EASTERN Zaire's Nyamulagira volcano erupted yesterday close to camps abandoned by Rwandan Hutu refugees, spewing jets of lava high into the air and forming a lava trail 10km long through forests.
A Reuter correspondent who travelled to Rumangabe, north of the deserted refugee camps of Kahindo and Katale, saw about 10km of burning forest in the Virunga national park left by boiling lava as it moved north westwards.
Kahindo and Katale were home to thousands of Rwandan Hutu refugees but they fled six weeks ago ahead of a military advance by Rwandan backed Zairean rebels who now control much of eastern Zaire.

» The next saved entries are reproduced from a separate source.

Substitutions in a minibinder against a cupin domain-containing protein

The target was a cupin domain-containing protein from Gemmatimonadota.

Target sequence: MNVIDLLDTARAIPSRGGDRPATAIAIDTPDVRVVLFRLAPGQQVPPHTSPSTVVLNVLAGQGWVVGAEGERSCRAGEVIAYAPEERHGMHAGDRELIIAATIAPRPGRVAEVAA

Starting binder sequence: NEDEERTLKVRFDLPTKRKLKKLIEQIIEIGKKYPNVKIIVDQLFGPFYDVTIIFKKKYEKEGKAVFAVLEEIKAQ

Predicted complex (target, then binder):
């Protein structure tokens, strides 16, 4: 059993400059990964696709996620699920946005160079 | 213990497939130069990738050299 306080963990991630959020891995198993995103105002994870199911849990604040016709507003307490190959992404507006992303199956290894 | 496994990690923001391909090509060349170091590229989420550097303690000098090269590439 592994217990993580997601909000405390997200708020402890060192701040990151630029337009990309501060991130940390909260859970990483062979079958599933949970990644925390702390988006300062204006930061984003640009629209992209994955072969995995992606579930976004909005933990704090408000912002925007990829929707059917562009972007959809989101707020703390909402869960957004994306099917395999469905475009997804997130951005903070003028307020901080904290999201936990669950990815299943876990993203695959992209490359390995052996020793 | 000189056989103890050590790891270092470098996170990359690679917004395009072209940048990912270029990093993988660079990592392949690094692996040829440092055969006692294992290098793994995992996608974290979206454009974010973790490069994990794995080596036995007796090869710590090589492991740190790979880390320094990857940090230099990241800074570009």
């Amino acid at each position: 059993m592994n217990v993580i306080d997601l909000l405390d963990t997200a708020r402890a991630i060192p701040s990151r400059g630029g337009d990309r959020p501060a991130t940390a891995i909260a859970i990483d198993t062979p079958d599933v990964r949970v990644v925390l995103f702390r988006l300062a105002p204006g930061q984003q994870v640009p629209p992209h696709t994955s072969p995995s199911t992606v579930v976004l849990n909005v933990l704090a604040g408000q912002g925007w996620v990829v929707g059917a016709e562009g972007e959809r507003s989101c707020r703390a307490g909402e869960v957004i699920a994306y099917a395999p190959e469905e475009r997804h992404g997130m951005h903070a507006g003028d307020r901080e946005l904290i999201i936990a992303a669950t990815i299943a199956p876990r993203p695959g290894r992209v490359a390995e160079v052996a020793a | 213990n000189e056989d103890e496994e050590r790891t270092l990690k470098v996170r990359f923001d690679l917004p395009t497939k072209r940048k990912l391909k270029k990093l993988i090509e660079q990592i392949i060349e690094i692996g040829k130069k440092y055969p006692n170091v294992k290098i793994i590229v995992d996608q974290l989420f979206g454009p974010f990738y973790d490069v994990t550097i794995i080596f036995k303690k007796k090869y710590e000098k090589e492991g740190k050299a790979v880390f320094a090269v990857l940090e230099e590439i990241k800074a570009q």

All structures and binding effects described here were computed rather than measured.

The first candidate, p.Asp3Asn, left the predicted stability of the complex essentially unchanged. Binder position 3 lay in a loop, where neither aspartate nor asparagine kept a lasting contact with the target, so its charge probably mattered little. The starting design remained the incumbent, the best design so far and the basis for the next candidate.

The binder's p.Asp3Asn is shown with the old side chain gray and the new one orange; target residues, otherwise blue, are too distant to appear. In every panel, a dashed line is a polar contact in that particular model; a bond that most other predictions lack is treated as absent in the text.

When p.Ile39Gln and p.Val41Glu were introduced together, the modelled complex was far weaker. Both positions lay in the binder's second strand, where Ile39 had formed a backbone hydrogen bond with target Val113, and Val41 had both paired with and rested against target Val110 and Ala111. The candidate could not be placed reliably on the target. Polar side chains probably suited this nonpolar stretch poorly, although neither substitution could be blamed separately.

A UN refugee agency spokesman in the Rwandan capital, Kigali, said the eruption posed no threat to the human population as the area was abandoned weeks ago.
Meanwhile, Zaire has accused Uganda of attacking its territory around the eastern town of Kasindi as the conflict gripping the Great Lakes region of Central Africa looked set to widen.
"The Ugandans attacked Zairean army positions at Kasindi," said Zaire's Information Minister, Mr Boguo Makeli.
A senior Ugandan official said Ugandan forces had shelled positions held by rebels near Kasindi but denied Ugandan newspaper reports that Ugandan troops had crossed the border and seized the town on Thursday.
In neighbouring Burundi, the main Hutu rebel group said yesterday its forces were engaging army positions in five main regions of the central African nation and fierce fighting was sending thousands of refugees streaming into Tanzania.
A rebel spokesman said fighting was raging in the provinces of Kayanza, rural Bujumbnra, Bururi, Rutana and Ruyigi.